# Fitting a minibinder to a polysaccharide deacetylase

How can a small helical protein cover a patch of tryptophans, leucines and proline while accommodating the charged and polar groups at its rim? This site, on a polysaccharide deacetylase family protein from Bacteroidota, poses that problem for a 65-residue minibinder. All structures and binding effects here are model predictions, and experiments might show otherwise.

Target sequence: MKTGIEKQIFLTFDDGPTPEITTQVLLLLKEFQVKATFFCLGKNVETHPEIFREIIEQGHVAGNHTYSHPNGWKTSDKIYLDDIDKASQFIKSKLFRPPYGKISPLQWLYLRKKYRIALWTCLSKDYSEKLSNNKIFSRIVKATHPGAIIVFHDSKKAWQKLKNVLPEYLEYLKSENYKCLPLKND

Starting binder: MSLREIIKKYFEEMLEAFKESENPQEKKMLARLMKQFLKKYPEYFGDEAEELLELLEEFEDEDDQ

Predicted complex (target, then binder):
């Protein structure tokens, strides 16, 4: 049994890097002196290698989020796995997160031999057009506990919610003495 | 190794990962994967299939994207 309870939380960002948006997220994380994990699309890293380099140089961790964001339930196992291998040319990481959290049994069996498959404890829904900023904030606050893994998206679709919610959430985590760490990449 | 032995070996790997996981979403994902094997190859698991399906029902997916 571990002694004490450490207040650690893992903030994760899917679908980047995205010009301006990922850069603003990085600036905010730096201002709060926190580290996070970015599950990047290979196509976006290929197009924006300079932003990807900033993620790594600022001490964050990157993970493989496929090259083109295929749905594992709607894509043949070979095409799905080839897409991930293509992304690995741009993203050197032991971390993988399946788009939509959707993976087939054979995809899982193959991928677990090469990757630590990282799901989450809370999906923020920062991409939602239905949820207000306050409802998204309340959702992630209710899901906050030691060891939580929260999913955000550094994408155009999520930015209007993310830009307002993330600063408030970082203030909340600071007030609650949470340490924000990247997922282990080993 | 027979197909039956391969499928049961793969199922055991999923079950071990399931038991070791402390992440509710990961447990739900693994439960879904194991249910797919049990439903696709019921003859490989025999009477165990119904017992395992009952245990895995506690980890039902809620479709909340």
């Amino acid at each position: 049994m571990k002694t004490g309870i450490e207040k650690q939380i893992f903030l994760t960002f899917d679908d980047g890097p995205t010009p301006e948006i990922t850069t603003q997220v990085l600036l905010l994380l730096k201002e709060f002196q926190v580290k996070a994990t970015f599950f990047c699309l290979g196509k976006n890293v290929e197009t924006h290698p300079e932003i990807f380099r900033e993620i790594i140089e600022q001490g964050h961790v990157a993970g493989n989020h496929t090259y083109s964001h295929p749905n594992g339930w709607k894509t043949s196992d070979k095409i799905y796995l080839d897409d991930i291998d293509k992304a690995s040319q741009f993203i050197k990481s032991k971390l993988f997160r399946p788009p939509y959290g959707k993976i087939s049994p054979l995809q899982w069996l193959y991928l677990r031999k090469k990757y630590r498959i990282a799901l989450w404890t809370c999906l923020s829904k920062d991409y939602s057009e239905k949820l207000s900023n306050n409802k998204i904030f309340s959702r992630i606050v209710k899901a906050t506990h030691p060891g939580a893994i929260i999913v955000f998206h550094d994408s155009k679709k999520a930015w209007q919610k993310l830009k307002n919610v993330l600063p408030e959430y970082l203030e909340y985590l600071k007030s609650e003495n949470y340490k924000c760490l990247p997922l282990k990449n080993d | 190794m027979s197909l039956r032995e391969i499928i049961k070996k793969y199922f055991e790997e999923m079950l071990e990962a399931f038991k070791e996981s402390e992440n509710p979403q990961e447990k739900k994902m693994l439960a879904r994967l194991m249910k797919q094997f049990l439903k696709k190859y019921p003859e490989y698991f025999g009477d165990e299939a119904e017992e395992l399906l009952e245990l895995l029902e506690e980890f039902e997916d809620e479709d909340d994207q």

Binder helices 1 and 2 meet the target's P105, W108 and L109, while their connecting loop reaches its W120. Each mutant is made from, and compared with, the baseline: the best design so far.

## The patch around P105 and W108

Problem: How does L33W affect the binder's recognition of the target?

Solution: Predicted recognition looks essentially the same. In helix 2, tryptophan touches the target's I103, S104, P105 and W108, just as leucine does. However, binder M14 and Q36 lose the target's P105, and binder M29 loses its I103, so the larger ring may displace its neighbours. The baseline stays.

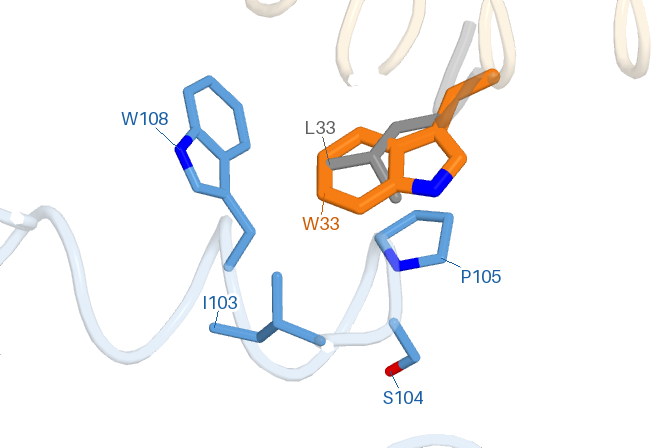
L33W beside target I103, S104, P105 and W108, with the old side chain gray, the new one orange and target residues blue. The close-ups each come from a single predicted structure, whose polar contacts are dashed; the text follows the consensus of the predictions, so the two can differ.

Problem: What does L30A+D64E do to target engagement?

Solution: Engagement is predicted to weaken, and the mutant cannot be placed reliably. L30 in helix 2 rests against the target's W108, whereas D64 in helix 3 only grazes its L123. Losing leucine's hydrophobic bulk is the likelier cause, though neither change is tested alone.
*****
Among the lines of the data, identify those with the word "deacetylase". Copy each of them.

# Fitting a minibinder to a polysaccharide deacetylase
How can a small helical protein cover a patch of tryptophans, leucines and proline while accommodating the charged and polar groups at its rim? This site, on a polysaccharide deacetylase family protein from Bacteroidota, poses that problem for a 65-residue minibinder. All structures and binding effects here are model predictions, and experiments might show otherwise.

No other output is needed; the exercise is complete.